◆ **INPUT FOR THIS TASK**
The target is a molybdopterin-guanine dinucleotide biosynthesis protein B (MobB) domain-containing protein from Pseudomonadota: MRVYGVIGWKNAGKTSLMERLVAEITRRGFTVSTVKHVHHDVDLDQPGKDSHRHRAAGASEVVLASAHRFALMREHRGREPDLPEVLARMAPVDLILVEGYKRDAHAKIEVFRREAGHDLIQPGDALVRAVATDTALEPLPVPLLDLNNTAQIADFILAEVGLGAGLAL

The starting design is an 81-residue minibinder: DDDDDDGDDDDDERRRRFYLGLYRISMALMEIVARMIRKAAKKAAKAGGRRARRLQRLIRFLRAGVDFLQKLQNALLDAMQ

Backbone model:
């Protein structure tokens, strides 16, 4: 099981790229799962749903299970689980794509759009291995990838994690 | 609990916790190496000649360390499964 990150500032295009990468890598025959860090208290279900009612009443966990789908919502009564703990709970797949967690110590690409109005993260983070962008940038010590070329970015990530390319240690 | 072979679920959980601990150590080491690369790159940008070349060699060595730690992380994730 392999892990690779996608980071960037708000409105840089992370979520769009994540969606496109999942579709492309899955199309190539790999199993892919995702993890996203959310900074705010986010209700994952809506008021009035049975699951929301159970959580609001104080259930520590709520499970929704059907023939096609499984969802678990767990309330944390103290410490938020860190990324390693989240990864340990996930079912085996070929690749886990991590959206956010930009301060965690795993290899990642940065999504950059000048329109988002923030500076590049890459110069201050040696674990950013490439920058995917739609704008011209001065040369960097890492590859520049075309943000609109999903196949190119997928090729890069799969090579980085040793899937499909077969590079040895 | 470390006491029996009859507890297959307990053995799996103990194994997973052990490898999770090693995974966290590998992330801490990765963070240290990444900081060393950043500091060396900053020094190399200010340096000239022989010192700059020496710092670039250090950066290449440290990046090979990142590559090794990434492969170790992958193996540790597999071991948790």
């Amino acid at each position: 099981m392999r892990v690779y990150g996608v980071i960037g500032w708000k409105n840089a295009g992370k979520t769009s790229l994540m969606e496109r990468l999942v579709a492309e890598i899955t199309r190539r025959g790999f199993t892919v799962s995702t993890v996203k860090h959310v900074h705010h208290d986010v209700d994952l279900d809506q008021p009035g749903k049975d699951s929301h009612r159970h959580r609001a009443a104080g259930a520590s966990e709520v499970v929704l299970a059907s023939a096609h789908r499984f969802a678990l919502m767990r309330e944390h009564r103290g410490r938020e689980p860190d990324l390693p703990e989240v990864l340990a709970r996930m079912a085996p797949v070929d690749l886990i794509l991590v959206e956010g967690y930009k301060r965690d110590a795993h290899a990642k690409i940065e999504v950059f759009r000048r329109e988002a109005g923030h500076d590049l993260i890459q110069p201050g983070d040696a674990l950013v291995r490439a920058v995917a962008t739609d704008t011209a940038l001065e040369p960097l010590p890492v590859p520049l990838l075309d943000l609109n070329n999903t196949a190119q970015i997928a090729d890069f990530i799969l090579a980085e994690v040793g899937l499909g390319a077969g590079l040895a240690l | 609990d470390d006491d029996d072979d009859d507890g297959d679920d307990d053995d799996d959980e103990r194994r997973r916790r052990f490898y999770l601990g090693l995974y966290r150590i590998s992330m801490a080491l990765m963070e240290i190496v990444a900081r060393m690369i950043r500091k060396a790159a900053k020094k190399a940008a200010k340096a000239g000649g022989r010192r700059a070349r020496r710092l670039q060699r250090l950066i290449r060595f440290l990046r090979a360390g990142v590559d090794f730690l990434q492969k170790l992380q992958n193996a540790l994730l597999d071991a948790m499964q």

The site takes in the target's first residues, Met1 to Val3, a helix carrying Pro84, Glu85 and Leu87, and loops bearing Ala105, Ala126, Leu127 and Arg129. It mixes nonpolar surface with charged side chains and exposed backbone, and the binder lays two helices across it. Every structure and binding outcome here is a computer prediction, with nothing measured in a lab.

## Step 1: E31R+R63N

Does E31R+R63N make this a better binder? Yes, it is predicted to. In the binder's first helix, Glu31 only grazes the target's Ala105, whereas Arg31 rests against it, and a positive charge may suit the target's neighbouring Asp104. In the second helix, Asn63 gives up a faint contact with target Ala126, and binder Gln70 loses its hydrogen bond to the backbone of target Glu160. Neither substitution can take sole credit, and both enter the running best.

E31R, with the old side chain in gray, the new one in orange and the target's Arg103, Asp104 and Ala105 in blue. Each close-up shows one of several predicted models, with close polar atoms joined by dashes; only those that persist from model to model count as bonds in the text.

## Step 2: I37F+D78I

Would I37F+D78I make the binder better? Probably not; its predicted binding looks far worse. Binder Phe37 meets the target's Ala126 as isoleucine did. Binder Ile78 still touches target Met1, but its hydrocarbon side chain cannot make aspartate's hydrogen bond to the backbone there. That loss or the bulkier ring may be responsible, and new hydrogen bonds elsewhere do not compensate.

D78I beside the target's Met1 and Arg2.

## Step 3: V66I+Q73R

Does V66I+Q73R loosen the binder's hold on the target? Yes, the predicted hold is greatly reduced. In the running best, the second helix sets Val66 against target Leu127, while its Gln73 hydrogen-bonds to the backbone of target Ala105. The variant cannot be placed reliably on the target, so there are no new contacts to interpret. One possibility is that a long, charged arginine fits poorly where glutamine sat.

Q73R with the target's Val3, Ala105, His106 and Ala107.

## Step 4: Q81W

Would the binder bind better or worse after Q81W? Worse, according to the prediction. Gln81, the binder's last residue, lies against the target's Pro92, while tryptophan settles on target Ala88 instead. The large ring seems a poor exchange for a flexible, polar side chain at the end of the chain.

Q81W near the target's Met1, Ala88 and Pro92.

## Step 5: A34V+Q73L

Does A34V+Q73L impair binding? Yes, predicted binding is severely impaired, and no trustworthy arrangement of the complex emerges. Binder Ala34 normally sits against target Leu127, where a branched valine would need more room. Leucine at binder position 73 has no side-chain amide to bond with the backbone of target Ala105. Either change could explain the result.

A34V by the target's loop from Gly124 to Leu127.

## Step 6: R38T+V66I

◆ **WORK ORDER**
Repeat the entries above exactly, leaving nothing out.

◆ **TASK RESPONSE**
The target is a molybdopterin-guanine dinucleotide biosynthesis protein B (MobB) domain-containing protein from Pseudomonadota: MRVYGVIGWKNAGKTSLMERLVAEITRRGFTVSTVKHVHHDVDLDQPGKDSHRHRAAGASEVVLASAHRFALMREHRGREPDLPEVLARMAPVDLILVEGYKRDAHAKIEVFRREAGHDLIQPGDALVRAVATDTALEPLPVPLLDLNNTAQIADFILAEVGLGAGLAL

The starting design is an 81-residue minibinder: DDDDDDGDDDDDERRRRFYLGLYRISMALMEIVARMIRKAAKKAAKAGGRRARRLQRLIRFLRAGVDFLQKLQNALLDAMQ

Backbone model:
């Protein structure tokens, strides 16, 4: 099981790229799962749903299970689980794509759009291995990838994690 | 609990916790190496000649360390499964 990150500032295009990468890598025959860090208290279900009612009443966990789908919502009564703990709970797949967690110590690409109005993260983070962008940038010590070329970015990530390319240690 | 072979679920959980601990150590080491690369790159940008070349060699060595730690992380994730 392999892990690779996608980071960037708000409105840089992370979520769009994540969606496109999942579709492309899955199309190539790999199993892919995702993890996203959310900074705010986010209700994952809506008021009035049975699951929301159970959580609001104080259930520590709520499970929704059907023939096609499984969802678990767990309330944390103290410490938020860190990324390693989240990864340990996930079912085996070929690749886990991590959206956010930009301060965690795993290899990642940065999504950059000048329109988002923030500076590049890459110069201050040696674990950013490439920058995917739609704008011209001065040369960097890492590859520049075309943000609109999903196949190119997928090729890069799969090579980085040793899937499909077969590079040895 | 470390006491029996009859507890297959307990053995799996103990194994997973052990490898999770090693995974966290590998992330801490990765963070240290990444900081060393950043500091060396900053020094190399200010340096000239022989010192700059020496710092670039250090950066290449440290990046090979990142590559090794990434492969170790992958193996540790597999071991948790």
């Amino acid at each position: 099981m392999r892990v690779y990150g996608v980071i960037g500032w708000k409105n840089a295009g992370k979520t769009s790229l994540m969606e496109r990468l999942v579709a492309e890598i899955t199309r190539r025959g790999f199993t892919v799962s995702t993890v996203k860090h959310v900074h705010h208290d986010v209700d994952l279900d809506q008021p009035g749903k049975d699951s929301h009612r159970h959580r609001a009443a104080g259930a520590s966990e709520v499970v929704l299970a059907s023939a096609h789908r499984f969802a678990l919502m767990r309330e944390h009564r103290g410490r938020e689980p860190d990324l390693p703990e989240v990864l340990a709970r996930m079912a085996p797949v070929d690749l886990i794509l991590v959206e956010g967690y930009k301060r965690d110590a795993h290899a990642k690409i940065e999504v950059f759009r000048r329109e988002a109005g923030h500076d590049l993260i890459q110069p201050g983070d040696a674990l950013v291995r490439a920058v995917a962008t739609d704008t011209a940038l001065e040369p960097l010590p890492v590859p520049l990838l075309d943000l609109n070329n999903t196949a190119q970015i997928a090729d890069f990530i799969l090579a980085e994690v040793g899937l499909g390319a077969g590079l040895a240690l | 609990d470390d006491d029996d072979d009859d507890g297959d679920d307990d053995d799996d959980e103990r194994r997973r916790r052990f490898y999770l601990g090693l995974y966290r150590i590998s992330m801490a080491l990765m963070e240290i190496v990444a900081r060393m690369i950043r500091k060396a790159a900053k020094k190399a940008a200010k340096a000239g000649g022989r010192r700059a070349r020496r710092l670039q060699r250090l950066i290449r060595f440290l990046r090979a360390g990142v590559d090794f730690l990434q492969k170790l992380q992958n193996a540790l994730l597999d071991a948790m499964q």

The site takes in the target's first residues, Met1 to Val3, a helix carrying Pro84, Glu85 and Leu87, and loops bearing Ala105, Ala126, Leu127 and Arg129. It mixes nonpolar surface with charged side chains and exposed backbone, and the binder lays two helices across it. Every structure and binding outcome here is a computer prediction, with nothing measured in a lab.

## Step 1: E31R+R63N

Does E31R+R63N make this a better binder? Yes, it is predicted to. In the binder's first helix, Glu31 only grazes the target's Ala105, whereas Arg31 rests against it, and a positive charge may suit the target's neighbouring Asp104. In the second helix, Asn63 gives up a faint contact with target Ala126, and binder Gln70 loses its hydrogen bond to the backbone of target Glu160. Neither substitution can take sole credit, and both enter the running best.

E31R, with the old side chain in gray, the new one in orange and the target's Arg103, Asp104 and Ala105 in blue. Each close-up shows one of several predicted models, with close polar atoms joined by dashes; only those that persist from model to model count as bonds in the text.

## Step 2: I37F+D78I

Would I37F+D78I make the binder better? Probably not; its predicted binding looks far worse. Binder Phe37 meets the target's Ala126 as isoleucine did. Binder Ile78 still touches target Met1, but its hydrocarbon side chain cannot make aspartate's hydrogen bond to the backbone there. That loss or the bulkier ring may be responsible, and new hydrogen bonds elsewhere do not compensate.

D78I beside the target's Met1 and Arg2.

## Step 3: V66I+Q73R

Does V66I+Q73R loosen the binder's hold on the target? Yes, the predicted hold is greatly reduced. In the running best, the second helix sets Val66 against target Leu127, while its Gln73 hydrogen-bonds to the backbone of target Ala105. The variant cannot be placed reliably on the target, so there are no new contacts to interpret. One possibility is that a long, charged arginine fits poorly where glutamine sat.

Q73R with the target's Val3, Ala105, His106 and Ala107.

## Step 4: Q81W

Would the binder bind better or worse after Q81W? Worse, according to the prediction. Gln81, the binder's last residue, lies against the target's Pro92, while tryptophan settles on target Ala88 instead. The large ring seems a poor exchange for a flexible, polar side chain at the end of the chain.

Q81W near the target's Met1, Ala88 and Pro92.

## Step 5: A34V+Q73L

Does A34V+Q73L impair binding? Yes, predicted binding is severely impaired, and no trustworthy arrangement of the complex emerges. Binder Ala34 normally sits against target Leu127, where a branched valine would need more room. Leucine at binder position 73 has no side-chain amide to bond with the backbone of target Ala105. Either change could explain the result.

A34V by the target's loop from Gly124 to Leu127.

## Step 6: R38T+V66I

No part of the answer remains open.